I followed my heart here and I am simply writing. Because, the truth, for me anyway, is that the writing chooses its reader. All I have to do is get the ideas onto my keyboard, and whoever is meant to read it or wants to read it, can.
I learned a really big writing lesson lately about being able to let my writing go. On the surface that is a mind boggling concept for me. I have written a couple books, but haven’t published them because I’ve been a bit attached to the “me” in them, and I’ve also been scared to put my thoughts out into the world for others judge.
Enter this blog. Here’s the thing I absolutely love about this blog:
It is so freeing!
I can just write when I want to or feel like I need to. Two weeks ago I had total writer’s block. I had no story ideas whatsoever. Then, like magic, a few suddenly appeared and poured out so quick I barely could keep up with the words. Then, bam! Writer’s baracade showed up. Forget writer’s block. Nothing. Oh, I had ideas, but every time I tried to write, it ended up as a mushy mess. I went six days without publishing a single story.

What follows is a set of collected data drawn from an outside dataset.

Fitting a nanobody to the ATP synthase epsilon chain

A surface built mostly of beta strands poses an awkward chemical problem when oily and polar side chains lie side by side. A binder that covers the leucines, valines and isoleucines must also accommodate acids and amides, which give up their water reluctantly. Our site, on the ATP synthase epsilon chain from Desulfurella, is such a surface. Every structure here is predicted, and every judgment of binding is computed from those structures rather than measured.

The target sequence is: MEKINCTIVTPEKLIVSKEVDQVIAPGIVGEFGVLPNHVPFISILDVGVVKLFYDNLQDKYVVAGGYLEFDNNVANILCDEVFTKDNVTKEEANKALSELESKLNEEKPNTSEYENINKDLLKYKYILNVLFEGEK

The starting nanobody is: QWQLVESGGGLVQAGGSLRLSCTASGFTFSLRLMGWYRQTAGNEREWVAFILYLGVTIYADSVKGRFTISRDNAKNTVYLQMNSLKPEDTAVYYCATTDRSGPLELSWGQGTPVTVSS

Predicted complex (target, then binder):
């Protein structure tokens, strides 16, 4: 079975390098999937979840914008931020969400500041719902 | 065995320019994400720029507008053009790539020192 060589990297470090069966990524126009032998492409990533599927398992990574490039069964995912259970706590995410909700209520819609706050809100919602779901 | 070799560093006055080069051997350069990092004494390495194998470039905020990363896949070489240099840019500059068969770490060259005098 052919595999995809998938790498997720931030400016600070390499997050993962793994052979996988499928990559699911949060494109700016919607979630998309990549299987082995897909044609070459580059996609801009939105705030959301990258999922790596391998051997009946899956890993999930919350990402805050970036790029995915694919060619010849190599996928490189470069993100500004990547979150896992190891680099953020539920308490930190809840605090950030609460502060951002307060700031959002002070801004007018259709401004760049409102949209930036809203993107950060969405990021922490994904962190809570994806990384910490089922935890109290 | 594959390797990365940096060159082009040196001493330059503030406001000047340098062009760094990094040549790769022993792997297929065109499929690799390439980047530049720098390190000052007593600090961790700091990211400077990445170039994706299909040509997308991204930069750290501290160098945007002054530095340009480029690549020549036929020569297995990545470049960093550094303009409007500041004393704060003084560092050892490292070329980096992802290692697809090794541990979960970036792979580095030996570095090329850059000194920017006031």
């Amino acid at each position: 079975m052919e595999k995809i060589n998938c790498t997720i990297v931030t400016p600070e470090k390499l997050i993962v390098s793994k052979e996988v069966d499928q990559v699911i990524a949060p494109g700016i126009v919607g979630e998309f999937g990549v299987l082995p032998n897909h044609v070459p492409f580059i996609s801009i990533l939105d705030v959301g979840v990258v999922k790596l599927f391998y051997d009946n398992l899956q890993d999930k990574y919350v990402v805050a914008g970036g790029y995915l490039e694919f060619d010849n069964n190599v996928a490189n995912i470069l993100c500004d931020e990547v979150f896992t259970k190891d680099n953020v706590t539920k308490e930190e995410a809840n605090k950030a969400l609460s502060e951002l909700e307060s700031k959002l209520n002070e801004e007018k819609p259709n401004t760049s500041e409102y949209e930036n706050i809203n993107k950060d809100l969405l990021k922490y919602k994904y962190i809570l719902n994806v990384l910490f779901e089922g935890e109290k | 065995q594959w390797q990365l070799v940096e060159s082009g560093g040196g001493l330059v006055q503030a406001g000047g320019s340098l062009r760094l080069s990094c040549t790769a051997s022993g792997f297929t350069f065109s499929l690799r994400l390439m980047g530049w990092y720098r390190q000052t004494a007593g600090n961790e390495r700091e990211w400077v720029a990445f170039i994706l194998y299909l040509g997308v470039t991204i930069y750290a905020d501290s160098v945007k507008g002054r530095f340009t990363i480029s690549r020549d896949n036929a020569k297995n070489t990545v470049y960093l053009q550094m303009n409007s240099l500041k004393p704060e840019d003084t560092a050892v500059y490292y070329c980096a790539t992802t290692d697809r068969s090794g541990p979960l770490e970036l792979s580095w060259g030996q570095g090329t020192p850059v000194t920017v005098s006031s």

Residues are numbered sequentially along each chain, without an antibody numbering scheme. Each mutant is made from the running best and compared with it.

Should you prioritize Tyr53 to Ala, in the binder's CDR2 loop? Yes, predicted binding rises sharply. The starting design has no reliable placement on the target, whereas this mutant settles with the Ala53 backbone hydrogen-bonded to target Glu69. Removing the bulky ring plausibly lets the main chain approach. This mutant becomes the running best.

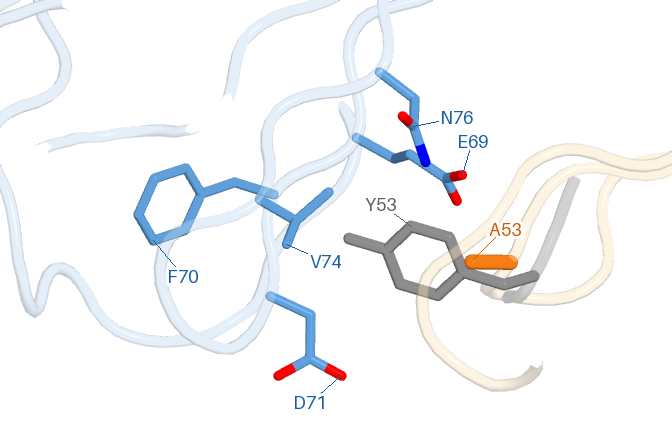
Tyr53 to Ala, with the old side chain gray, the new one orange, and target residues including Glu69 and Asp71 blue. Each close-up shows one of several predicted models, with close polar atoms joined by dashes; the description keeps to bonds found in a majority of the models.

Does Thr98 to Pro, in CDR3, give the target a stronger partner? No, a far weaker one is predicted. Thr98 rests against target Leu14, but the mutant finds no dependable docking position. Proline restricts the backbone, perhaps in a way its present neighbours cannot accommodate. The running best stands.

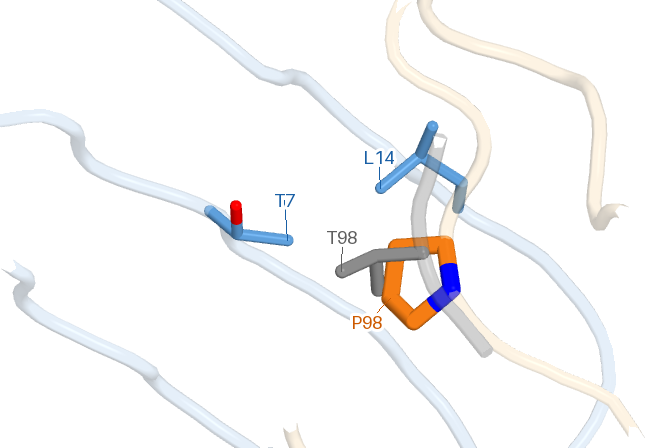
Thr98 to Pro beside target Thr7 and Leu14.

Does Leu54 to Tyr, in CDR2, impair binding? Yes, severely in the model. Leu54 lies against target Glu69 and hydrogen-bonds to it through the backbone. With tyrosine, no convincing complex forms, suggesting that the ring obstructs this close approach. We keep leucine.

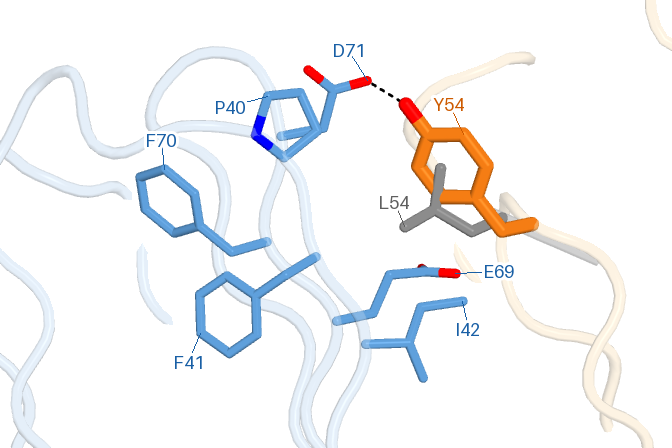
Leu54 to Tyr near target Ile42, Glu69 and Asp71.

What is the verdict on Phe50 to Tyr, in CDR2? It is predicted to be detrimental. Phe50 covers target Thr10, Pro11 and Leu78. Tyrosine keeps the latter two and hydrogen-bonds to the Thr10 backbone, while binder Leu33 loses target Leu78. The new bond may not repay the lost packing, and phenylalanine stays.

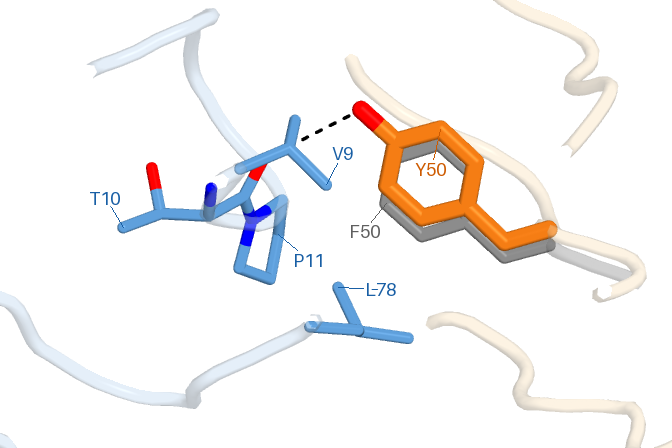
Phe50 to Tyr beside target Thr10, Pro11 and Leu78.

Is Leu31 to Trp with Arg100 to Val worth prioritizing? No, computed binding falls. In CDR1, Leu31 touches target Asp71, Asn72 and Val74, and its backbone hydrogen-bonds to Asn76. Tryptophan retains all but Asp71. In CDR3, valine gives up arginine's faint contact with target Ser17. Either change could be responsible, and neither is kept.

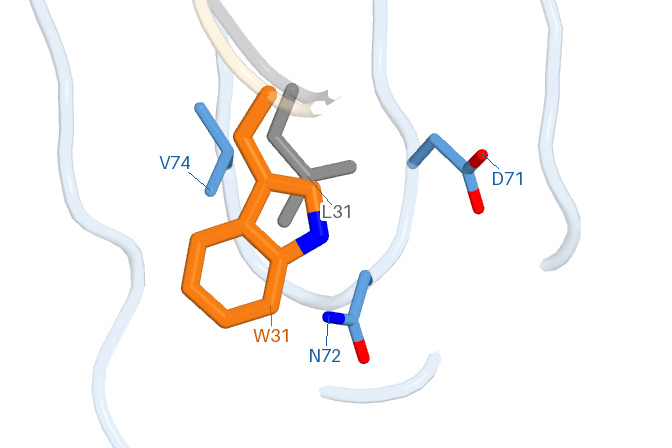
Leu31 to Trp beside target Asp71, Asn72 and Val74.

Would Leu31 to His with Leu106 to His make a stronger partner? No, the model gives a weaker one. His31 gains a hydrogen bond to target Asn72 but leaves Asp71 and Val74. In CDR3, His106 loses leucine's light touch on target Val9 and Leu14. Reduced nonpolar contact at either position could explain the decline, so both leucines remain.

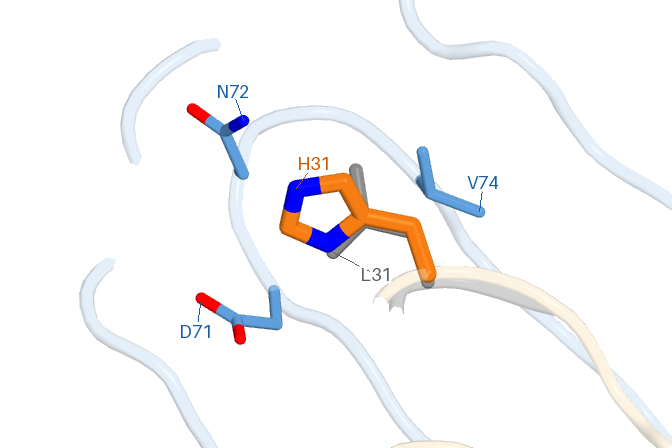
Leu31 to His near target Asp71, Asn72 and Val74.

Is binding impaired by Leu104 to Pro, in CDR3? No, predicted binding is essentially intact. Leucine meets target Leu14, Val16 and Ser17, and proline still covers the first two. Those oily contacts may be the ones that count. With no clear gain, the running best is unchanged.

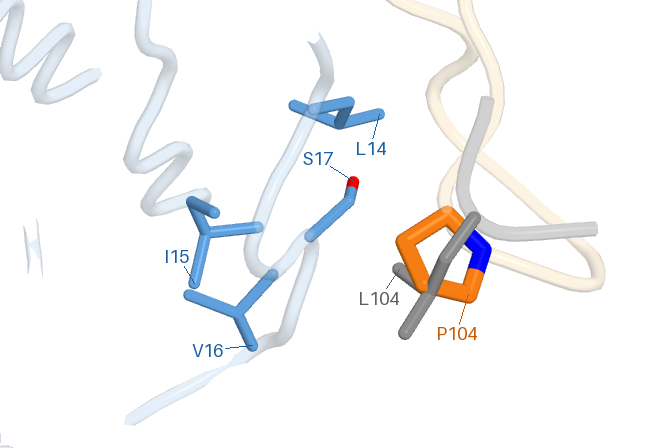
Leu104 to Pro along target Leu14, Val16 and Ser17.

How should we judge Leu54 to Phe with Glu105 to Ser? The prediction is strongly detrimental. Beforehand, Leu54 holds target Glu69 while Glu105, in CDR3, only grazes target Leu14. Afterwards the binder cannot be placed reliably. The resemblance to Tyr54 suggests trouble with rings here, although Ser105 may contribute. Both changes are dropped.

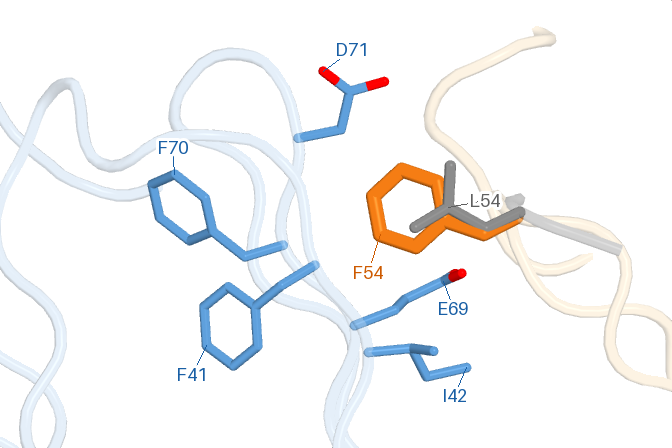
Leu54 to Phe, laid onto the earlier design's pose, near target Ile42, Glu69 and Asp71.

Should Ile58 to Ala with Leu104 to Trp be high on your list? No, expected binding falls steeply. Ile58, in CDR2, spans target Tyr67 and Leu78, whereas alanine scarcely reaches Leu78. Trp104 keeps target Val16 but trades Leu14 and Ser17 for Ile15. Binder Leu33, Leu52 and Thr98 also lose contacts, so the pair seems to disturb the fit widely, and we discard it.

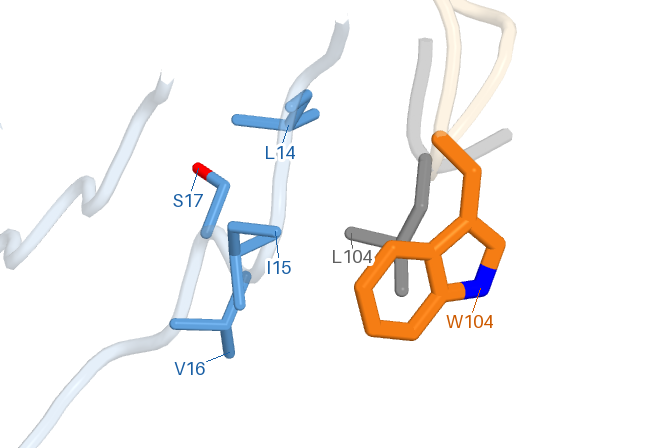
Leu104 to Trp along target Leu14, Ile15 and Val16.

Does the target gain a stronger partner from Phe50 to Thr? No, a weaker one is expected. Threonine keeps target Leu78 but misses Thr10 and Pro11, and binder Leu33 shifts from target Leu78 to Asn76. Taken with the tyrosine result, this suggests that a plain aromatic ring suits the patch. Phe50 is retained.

All the sudden, I was writing again! I couldn’t keep up with it. In fact, I was awake most of the night getting “The Thanks of Giving and Living” done. That just seems to be the nature of my writing. There’s no forcing it, it comes when it’s ready.
My heart is filled with extreme gratitude for all of you for sticking by me on days when no new stories come. I have to pinch myself every time I look at my blog stats because the numbers just keep going up and up.
I appreciate you reading this and I just want to tell you, thank you so very much!